On prive les Canadiens des conserves les plus fraîches de saumon ou de flétan. À eux les con­serves vieillies ; les fraîches passent outremer. C'est sant doute parce qu'on manque de pois­son en Angleterre. Pourtant la nouvelle suivante est publiée par un journal de Londres, le Daily Express du 29 juillet :

Poisson jeté — Plus de 500 caisses de pois­son corrompu de Billingsgate (marché au poisson de Londres) ont été vidées dans des barges aujourd'hui et transportées, sur la Tamise, à une fabrique d'engrais chimiques. Beaucoup d'autre poisson pourrit, parce qu'on n'arrive pas à le vendre. Une compa­gnie a environ 30 quintaux de poisson cor­rompu à faire déblayer. Il semble y avoir dans le centre de Londres plus de poisson que le public en veut. Les hôtels et les restau­rants n'ont pas le droit d'acheter plus de poisson que ne permet leur allocation par le Ministre de l'Alimentation. D'autres ache­teurs en gros ne peuvent s'approvisionner de poisson au marché Billingsgate, parce qu'ils sont situés en dehors de la zone permise à ce marché."

On voit où conduisent les règlement de conti­gentements, de zonage, de rationnements, de res­trictions. L'économie dirigée est un joli succès ! Et cela, dans la ville même où se trouve l'école qui forme les grands bureaucrates pour planifier le monde... Est-ce plus brillant avec les singes d'Ottawa ?

Fuite des responsabilités

En Angleterre, où la nourriture est rationnée, même le poisson :

Le cas du poisson pourrissant au marché Bill­ingsgate, à Londres, est posé au Ministre de l'A­limentation.
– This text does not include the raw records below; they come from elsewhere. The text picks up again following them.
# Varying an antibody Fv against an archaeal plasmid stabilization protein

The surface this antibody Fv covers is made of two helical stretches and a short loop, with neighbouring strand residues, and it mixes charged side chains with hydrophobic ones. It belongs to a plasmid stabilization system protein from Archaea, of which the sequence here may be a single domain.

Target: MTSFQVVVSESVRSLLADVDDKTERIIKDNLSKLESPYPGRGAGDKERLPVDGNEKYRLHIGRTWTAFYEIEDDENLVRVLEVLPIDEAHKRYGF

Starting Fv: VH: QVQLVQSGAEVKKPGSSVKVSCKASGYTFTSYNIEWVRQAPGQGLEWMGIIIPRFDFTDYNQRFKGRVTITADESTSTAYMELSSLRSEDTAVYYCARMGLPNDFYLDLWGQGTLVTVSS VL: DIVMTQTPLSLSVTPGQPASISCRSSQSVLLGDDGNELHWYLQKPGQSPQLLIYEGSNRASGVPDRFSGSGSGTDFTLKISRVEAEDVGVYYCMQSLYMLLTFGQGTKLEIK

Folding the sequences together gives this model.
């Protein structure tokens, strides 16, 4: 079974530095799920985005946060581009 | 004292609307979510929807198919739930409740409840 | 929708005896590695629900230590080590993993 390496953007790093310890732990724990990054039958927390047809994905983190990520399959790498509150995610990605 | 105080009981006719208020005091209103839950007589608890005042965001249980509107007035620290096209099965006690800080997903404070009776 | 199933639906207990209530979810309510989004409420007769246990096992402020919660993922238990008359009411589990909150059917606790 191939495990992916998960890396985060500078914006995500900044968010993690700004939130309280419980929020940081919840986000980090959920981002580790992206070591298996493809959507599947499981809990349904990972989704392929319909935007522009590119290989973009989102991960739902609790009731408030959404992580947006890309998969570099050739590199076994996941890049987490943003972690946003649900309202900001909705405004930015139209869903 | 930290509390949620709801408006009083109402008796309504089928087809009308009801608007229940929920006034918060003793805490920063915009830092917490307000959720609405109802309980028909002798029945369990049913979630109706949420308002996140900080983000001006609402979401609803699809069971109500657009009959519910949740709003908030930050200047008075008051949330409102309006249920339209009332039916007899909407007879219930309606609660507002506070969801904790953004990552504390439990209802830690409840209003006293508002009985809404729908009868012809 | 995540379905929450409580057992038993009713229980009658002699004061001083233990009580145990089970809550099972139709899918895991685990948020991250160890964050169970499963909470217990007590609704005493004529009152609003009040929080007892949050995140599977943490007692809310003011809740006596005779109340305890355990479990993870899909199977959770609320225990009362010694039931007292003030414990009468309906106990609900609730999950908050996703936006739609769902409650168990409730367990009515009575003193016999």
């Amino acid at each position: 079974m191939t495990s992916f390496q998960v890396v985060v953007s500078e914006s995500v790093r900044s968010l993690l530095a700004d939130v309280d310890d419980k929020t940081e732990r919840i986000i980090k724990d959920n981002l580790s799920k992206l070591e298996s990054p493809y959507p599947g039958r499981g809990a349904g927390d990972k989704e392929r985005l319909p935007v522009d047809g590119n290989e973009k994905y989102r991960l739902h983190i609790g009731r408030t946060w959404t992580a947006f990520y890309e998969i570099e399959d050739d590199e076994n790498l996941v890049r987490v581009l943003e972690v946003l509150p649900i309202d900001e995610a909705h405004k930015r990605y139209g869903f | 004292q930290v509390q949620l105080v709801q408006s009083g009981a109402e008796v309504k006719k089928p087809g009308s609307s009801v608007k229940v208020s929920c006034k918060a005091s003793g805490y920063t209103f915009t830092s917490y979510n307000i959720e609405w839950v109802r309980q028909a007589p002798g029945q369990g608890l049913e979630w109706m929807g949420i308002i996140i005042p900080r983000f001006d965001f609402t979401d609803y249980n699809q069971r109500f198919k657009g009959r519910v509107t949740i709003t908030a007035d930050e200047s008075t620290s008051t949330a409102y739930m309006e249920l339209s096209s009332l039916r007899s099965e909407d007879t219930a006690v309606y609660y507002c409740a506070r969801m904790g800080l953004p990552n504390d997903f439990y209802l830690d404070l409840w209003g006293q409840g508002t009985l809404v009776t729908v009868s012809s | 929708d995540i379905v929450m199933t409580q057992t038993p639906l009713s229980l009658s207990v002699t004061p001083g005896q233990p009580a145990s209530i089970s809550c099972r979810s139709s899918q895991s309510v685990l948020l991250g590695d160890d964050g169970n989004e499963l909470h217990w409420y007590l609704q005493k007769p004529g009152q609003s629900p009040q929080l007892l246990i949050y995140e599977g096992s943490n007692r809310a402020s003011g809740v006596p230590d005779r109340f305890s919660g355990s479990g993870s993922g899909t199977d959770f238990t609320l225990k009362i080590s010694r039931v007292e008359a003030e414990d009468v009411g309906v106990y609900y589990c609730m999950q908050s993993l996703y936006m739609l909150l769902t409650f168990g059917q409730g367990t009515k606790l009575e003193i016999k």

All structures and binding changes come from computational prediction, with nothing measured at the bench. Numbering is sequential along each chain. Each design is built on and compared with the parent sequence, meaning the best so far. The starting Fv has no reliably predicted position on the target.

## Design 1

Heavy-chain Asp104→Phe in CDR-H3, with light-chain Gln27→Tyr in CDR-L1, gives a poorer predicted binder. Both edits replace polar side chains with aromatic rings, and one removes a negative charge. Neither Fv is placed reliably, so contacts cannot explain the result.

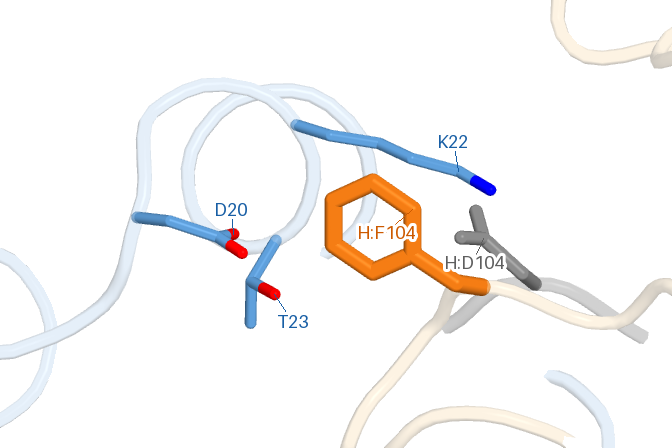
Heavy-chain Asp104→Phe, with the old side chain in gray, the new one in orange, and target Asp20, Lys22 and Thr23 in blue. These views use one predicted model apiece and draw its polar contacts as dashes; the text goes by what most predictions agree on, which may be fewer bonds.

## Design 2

Le ministre essaie de renvoyer l'interpellation comme de peu d'importance. Il ne croit pas qu'il y ait eu tant de perte de poisson. Pourquoi en jet­terait-on, dit-il, alors que les approvisionnements ne sont pas anormaux ?

On lui demande quelle quantité de poisson a dû être évacuée, faute de preneur.

Il répond qu'il faut s'adresser soit au Ministre de la Santé, soit au Surintendant des Marchés. Questionnés à leur tour, l'un après l'autre, le Ministre de la Santé et le Surintendant des Mar­chés répondent tous les deux : Demandez au Mi­nistre de l'Alimentation."

N'est-ce pas qu'on dirait que cela se passe au Canada ?

Dès que quelque chose va bien dans son dépar­tement, le politicien en charge se hâte de la pro­clamer et de le souligner : C'est grâce à ma bonne administration.

Dès que ça va mal dans son département, le même politicien se hâte de dire : Cela ne dépend pas de moi ; ça doit dépendre de tel ou tel autre.

En quoi politiciens, bureaucrates, banquiers et rationneux logent à la même enseigne.